Die Dorfgemeinschaftshäuser und die Bürgermeisterbüros in den Ortsteilen sind Bestandteil des ersten Konsolidierungskonzeptes der Stadt. Allein dafür sind Ausgaben von 263300 Euro erforderlich. Der Zuschussbedarf liegt bei 195300 Euro. Die Verwaltung plädiert für Privatisierung oder Trägerwechsel. Bei den Bürgermeisterbüros steht der Erhalt generell in Frage. Mit Einzelheiten der Konsolidierung wird sich die Arbeitsgruppe Haushalt am 7. Juni befassen.

Gardelegen. 19 Dorfgemeinschaftshäuser gehören nach der Gebietsreform zur Einheitsgemeinde Stadt Gardelegen. Dazu kommen noch zahlreiche Bürgermeisterbüros in den Ortsteilen, zwei Gaststätten, Säle und Kegelbahnen. Einrichtungen, die zwar einen Immobilienwert haben dürften, die bei der gegenwärtigen Betreibung allerdings in den meisten Fällen nur Kosten verursachen (Auflistung s. Info-Kasten, bei der alleinigen Aufführung von Ortsnamen handelt es sich um Dorfgemeinschaftshäuser).

Die Einnahmen belaufen sich laut Haushaltsplanentwurf auf 68000 Euro. Denen stehen Ausgaben von 263300 Euro gegenüber. Bleibt also allein bei diesen Einrichtungen eine Lücke von 195300 Euro.

Wenngleich das Haushaltsdefizit von anfänglich über eine Million Euro auf aktuell etwa 541000 Euro gesenkt werden konnte, dürfte das noch kein Grund zum Jubeln sein, denn die Reduzierung des Defizites erfolgte im wesentlichen durch Streichungen von Maßnahmen im investiven Bereich (Nebenanlagen Bismarker Straße, Radwegebau rings um Gardelegen, Brücke Kassieck, Kegelbahn Berge). Sollte das Streichen von Bauprojekten Hauptpunkt beim Sparen sein, dann wird das Auswirkungen auf die heimische Wirtschaft haben. Gespart werden muss nach Ansicht von Bürgermeister Konrad Fuchs auch im Verwaltungshaushalt. Und dazu gehören auch die Dorfgemeinschaftshäuser und Büros. "Dorfgemeinschaftshäuser gehören in vielen Ortschaften zum dörflichen Leben, aber nicht unbedingt in jeder", betonte Fuchs. Fest stünde indes, dass sich diese Häuser zu kostendeckenden Einrichtungen entwickeln müssen, und das möglichst schnell, stellte Fuchs klar. Möglich sei das über Privatisierung. "Dann hätten wir keine Folgekosten und als Einnahme noch den Verkaufserlös", sagte Fuchs. Diese Häuser könnten aber auch in Trägerschaft von Vereinen gegeben werden. Die könnten damit Einnahmen erzielen, wären dann allerdings auch für die Kosten zuständig.

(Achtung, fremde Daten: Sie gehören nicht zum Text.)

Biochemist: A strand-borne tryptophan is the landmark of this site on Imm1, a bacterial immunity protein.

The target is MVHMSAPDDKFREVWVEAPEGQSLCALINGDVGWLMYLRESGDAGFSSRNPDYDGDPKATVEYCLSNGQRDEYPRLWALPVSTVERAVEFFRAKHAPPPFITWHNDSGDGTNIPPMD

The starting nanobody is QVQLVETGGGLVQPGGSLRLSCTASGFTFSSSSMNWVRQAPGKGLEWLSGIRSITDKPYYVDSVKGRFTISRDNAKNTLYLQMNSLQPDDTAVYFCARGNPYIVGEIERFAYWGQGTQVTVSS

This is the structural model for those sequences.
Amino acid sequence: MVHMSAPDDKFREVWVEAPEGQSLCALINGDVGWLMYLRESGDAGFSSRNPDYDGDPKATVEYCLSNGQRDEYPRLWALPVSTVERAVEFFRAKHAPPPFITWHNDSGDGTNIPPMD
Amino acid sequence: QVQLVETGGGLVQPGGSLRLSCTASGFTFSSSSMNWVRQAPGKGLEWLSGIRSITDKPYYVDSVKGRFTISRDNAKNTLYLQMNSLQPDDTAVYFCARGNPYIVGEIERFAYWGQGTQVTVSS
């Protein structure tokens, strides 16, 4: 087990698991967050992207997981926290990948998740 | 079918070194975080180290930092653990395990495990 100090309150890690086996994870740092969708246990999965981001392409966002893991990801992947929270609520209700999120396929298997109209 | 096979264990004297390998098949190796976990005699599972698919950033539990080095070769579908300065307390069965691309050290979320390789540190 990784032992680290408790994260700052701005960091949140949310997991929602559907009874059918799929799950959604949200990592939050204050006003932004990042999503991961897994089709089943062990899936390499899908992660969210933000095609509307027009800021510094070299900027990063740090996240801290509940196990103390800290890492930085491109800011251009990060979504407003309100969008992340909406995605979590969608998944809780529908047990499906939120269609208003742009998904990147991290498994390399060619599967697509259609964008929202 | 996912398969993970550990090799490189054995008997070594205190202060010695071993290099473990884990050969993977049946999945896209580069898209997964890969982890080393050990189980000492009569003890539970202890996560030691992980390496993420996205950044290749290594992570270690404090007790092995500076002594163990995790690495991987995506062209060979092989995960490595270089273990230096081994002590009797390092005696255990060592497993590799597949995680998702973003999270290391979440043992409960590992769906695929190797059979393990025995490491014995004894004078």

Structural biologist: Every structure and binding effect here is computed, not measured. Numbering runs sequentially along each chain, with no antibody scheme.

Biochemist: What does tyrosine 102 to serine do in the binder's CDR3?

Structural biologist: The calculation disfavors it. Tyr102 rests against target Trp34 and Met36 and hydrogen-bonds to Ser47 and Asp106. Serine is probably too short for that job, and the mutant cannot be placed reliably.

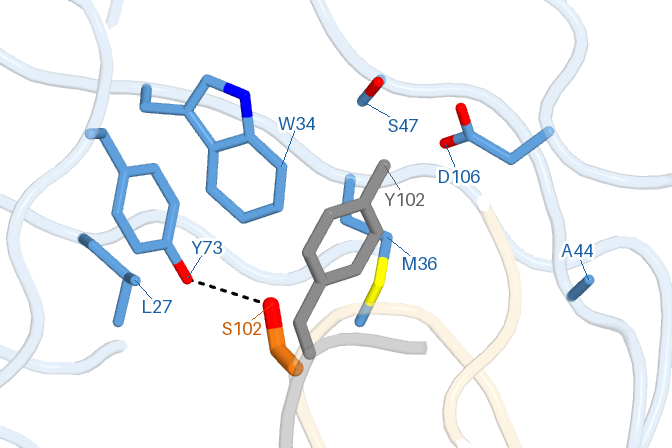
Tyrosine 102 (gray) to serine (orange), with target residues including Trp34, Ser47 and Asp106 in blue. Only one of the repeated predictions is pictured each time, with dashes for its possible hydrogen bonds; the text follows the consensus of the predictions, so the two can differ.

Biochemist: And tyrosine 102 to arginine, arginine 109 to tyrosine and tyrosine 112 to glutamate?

Bürgermeisterbüros werden nach Ansicht von Fuchs überhaupt nicht mehr gebraucht. Ausnahmen bilden derzeit noch Jävenitz, Letzlingen und Mieste. Dort würden regelmäßig Verwaltungssprechstunden stattfinden. Die Ortsbürgermeister könnten Gerätehäuser, Kindergärten, die eigene Wohnung oder ganz einfach auch einen Treff auf der Straße nutzen, um mit ihren Bürgern ins Gespräch zu kommen.

Die Dorfgemeinschaftshäuser und Büros sind Bestandteil des Konsolidierungskonzeptes. Das war Gegenstand einer Verwaltungsberatung gestern im Rathaus. "Die Amtsleiter haben Order, das Ganze bis Dienstag zu präzisieren", sagte Fuchs. Am 7. Juni wird sich die Arbeitsgruppe Haushalt damit befassen. Fuchs hofft, dass der Haushalt dann noch vor der Sommerpause (Sitzung am 4. Juli) beschlossen werden kann.